10/29/2012 04:33 EDT | Updated 12/29/2012 05:12 EST

Nova Scotia school staff to report bullying, but no penalties if they don't

HALIFAX - Legislation that would see all school staff in Nova Scotia report instances of bullying lacks concrete steps to ensure that the behaviour of bullies is changed, the province's opposition parties said Monday.

Education Minister Ramona Jennex introduced amendments to the Education Act that she said would better help her department track instances of bullying.

Jennex said while teachers are already reporting incidents of bullying, other staff such as custodians and bus drivers would be asked to do the same.

"Schools are not just the responsibility of the teachers and the principals, schools are the responsibility of everyone who works with students," she said.

Jennex said the amendments would also update terminology to include bullying and cyberbullying as "severely disruptive" behaviour.

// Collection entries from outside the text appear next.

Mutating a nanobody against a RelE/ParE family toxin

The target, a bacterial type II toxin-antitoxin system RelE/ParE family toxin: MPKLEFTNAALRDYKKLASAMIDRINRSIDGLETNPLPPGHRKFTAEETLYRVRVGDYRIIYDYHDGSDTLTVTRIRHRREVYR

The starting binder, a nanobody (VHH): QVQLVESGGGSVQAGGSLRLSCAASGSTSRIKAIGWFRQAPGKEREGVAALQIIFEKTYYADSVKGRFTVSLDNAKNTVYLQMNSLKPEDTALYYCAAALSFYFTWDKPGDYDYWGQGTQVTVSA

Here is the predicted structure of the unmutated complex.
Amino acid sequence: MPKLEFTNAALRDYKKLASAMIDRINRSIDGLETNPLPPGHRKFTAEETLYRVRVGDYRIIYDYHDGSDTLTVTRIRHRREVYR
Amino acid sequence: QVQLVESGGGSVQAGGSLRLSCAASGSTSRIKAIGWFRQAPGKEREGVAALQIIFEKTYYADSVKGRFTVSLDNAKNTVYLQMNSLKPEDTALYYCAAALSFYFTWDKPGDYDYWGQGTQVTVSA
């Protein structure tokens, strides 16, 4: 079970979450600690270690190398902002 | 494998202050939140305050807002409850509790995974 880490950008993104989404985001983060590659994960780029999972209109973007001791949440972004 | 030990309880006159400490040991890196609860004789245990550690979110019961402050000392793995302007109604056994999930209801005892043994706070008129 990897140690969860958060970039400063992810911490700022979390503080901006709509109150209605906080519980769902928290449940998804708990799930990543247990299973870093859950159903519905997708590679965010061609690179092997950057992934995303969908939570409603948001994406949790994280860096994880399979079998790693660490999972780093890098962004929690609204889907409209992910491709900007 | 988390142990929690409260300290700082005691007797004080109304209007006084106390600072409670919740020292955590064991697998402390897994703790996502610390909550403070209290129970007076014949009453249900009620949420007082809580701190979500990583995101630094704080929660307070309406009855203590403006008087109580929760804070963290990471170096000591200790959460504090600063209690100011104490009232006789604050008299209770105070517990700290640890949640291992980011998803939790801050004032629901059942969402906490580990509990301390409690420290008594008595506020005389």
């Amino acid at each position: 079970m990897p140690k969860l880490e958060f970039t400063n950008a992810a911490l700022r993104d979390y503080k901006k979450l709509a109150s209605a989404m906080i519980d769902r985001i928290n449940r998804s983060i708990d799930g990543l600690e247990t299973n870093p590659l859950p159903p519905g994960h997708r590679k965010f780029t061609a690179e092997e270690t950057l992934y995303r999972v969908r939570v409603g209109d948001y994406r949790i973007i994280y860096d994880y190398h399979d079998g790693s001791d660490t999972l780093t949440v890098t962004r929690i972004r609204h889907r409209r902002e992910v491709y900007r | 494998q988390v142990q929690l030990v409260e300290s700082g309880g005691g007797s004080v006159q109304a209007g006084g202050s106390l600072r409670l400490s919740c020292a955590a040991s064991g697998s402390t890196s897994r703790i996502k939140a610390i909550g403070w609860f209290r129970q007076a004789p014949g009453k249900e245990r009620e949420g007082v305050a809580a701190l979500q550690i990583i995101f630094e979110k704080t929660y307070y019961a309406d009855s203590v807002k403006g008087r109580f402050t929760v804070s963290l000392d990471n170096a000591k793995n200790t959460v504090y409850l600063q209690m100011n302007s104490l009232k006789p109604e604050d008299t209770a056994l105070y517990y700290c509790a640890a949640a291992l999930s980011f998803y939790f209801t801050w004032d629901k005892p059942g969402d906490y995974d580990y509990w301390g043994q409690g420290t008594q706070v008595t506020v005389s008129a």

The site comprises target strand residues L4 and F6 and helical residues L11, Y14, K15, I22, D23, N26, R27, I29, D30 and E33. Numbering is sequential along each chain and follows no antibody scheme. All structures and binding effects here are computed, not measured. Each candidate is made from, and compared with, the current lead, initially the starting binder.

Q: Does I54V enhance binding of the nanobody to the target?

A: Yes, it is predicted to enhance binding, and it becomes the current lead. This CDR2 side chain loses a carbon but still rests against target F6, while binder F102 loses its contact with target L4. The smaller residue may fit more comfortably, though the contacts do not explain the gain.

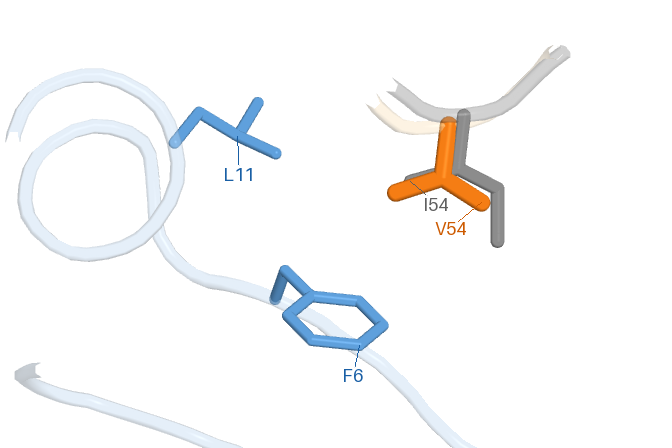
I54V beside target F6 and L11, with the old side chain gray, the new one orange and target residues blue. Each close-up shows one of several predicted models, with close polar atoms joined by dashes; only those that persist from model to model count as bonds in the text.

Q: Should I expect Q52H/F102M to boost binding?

The changes would see principals obligated to respond to all instances of severely disruptive behaviour and inform the parents of both victims and perpetrators. But the legislation contains no penalties if staff don't report bullying.

Liberal education critic Karen Casey said much of the reporting is already being done and the changes would do little to change what is occurring in schoolyards.

"I believe that teachers are reporting, principals are responding and they are trying to work with parents, but there are limitations," said Casey.

"The legislation should have addressed the limitations."

Casey said more supports are needed for school staff including giving them the ability to report inappropriate usage of devices such as cellphones to cellphone companies.

Progressive Conservative Leader Jamie Baillie also said little would change without defining bullying and cyberbullying in law.

"Spell out the consequences to the bullies," said Baillie. "That would be the quickest way to start to change behaviour and yet the government is refusing to do even that step."

But Jennex said sufficient penalties are already in place.

"At the criminal level, there are consequences already in place for harassment and harm," Jennex said.

"I feel at this point that they are sufficient and police forces can charge people for their behaviour."

Jennex said she expects training and protocols on the new reporting rules would be in place for school staff by the end of November.